Formed by guitarist and vocalist Grant Nicholas, bassist Taka Hirose and drummer Jon Lee in Newport in 1994, Feeder have risen gradually, unspectacularly and consistently to become one of the biggest success stories of Britain’s alternative rock generation.
Shaking off the initial 'British Smashing Pumpkins' tag that followed them around at the outset of their career, Nicholas' band mixed bubblegum pop-rock, soaring, stadium-ready post-grunge anthems and bruised, aching songs of love and loss to trememdous effect, picking up hit singles and albums, going on arena filling tours and headlining the main stage at the Download Festival in the process.
With 11 studio albums to their name, they possess a treasure trove of brilliant songs for new fans to discover: here are the five best Feeder albums to start that journey.
Metal Hammer’s album of 1997, yes, really, Feeder’s debut album Polythene remains their finest moment in the eyes of many fans. A continuation of the riffy alt-rock of their Swim EP, but with even better songs, the likes of My Perfect Day, Cement and Radiation all still sound glorious over a quarter of a century since its release. It wasn’t an immediate hit - the inclusion of Top 30 hit single High on the re-released version of the album was the thing that finally gave Feeder some well-deserved mainstream attention - but, despite its meagre chart position, Polythene sounds like the ultimate post-grunge album.
Echo Park (2001)
If 1999’s Yesterday Went Too Soon gave Feeder their first UK top 10 album and a few low-charting singles, Echo Park was the first record that really propelled the band into the upper echelons of the UK rock scene.

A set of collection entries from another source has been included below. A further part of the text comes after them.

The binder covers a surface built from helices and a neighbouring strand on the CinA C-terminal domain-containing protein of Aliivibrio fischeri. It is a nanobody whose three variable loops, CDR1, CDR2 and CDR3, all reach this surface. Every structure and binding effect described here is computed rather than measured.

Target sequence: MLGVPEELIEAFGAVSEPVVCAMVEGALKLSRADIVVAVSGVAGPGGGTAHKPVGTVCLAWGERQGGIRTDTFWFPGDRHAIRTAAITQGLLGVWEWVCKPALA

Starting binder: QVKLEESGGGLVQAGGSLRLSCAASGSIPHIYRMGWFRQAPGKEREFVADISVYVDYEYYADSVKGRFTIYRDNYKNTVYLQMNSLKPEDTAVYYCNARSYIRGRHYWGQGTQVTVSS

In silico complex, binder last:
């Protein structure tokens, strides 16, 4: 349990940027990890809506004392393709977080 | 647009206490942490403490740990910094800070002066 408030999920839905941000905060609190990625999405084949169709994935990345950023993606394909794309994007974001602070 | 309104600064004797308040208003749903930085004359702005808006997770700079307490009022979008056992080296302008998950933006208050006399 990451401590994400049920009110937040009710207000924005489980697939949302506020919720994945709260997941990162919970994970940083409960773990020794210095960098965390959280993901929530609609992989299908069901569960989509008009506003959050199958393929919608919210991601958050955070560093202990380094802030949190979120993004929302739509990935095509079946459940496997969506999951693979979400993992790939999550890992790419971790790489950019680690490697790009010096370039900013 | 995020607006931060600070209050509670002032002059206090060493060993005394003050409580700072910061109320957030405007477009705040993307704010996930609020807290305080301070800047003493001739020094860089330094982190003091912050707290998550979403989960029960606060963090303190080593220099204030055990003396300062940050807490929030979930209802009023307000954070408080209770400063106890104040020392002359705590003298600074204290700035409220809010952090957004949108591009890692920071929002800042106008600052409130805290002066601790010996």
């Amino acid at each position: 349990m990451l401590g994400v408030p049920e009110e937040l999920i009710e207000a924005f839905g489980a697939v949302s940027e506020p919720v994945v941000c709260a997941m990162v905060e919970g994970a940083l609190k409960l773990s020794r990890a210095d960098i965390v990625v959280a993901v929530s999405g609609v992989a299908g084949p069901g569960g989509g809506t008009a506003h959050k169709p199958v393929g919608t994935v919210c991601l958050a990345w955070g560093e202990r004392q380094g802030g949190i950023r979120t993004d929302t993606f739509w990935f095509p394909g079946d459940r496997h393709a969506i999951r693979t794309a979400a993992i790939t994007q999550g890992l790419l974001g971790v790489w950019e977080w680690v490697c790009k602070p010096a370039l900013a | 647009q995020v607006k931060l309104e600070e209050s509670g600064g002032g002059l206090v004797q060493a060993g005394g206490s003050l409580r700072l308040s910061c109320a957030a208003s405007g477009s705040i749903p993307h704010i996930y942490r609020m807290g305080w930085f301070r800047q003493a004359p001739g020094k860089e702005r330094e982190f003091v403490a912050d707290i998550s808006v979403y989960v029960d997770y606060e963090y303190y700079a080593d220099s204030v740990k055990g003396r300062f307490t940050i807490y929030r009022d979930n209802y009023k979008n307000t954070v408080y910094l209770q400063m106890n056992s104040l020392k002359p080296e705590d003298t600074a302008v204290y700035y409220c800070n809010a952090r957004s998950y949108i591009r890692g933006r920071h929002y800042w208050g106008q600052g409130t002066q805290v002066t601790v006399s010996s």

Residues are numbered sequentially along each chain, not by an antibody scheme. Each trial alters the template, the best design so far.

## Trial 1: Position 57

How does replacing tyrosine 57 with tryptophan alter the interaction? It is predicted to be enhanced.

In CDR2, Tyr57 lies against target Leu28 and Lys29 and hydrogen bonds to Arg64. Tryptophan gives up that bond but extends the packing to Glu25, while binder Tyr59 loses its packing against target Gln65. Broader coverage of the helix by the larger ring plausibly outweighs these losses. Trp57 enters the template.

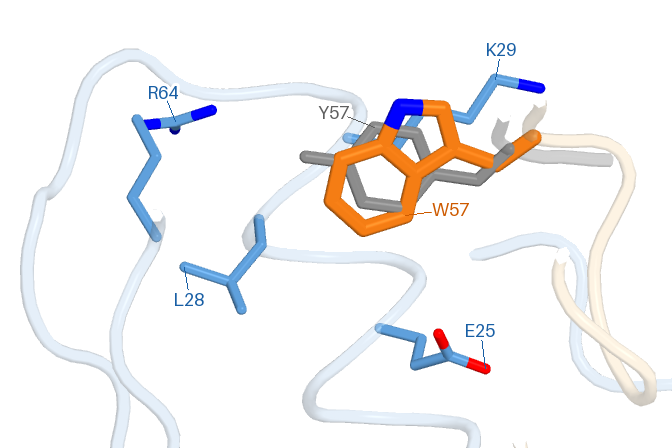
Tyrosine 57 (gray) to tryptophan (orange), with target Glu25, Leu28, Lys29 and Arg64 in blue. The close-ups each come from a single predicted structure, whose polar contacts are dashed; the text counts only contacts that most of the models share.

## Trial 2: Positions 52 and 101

The album was mostly driven by the success of lead single Buck Rogers, which remains their most well-known song, but the recruitment of R.E.M./Pixies/Foo Fighters producer Gil Norton to get the most out of songs showed Feeder were aiming for the highest highs, and helped this collection of instantaneous pop rock nuggets to achieve platinum status in the UK.
Comfort in Sound (2002)
Following the tragic passing of much-loved drummer Jon Lee at the very start of 2002, Nicholas and Hirose regrouped and recorded arguably their most personal and emotionally open album. Never strangers to expressing feelings of melancholy, Comfort in Sound is steeped in sadness and longing for their lost band mate; the title track, Summer’s Gone, Just the Way I’m Feeling and lead single Come Back Around all beautifully tug at the heartstrings without ever explicitly mentioning Lee. The band could take some comfort in the success of the album; they were nominated for a BRIT award in 2004 and it remains their biggest-selling record.
After a pair of records, 2005’s Pushing the Senses and 2008’s Silent Cry, that burrowed further down the more mainstream route that Feeder had mined with great success on Comfort in Sound, there were more than a few older Feeder fans who weren’t so keen on the easily-made comparisons with the likes of Snow Patrol and Coldplay. Renegades might not have been a commercial smash for the band, but it certainly upped the energy and was far more reminiscent of the band's earlier material. Fuzzy, power-pop banger Call Out remains a lost gem of a single and Sentimental, White Lines and Barking Dogs all ride along on brilliantly scratchy riffs.
Their mainstream success years may have been behind them as the 2010’s came into sharp focus, but in the aftermath of Renegades, Feeder carried on releasing highly enjoyable records throughout the decade. 2019’s Tallulah felt like they were getting back to something within touching distance of career-best form, and they finally delivered their best album in nearly two decades with 2022’s Torpedo, their eleventh album. With the massive, arena-ready When It All Breaks Down, the gorgeous dream-pop of Hide and Seek, the alt-rock riffing of Decompress and the title track, it feels like all the best bits of Feeder’s career in a microcosm, and offers a timely reminder of the fact that, at their best, this is a truly fantastic band.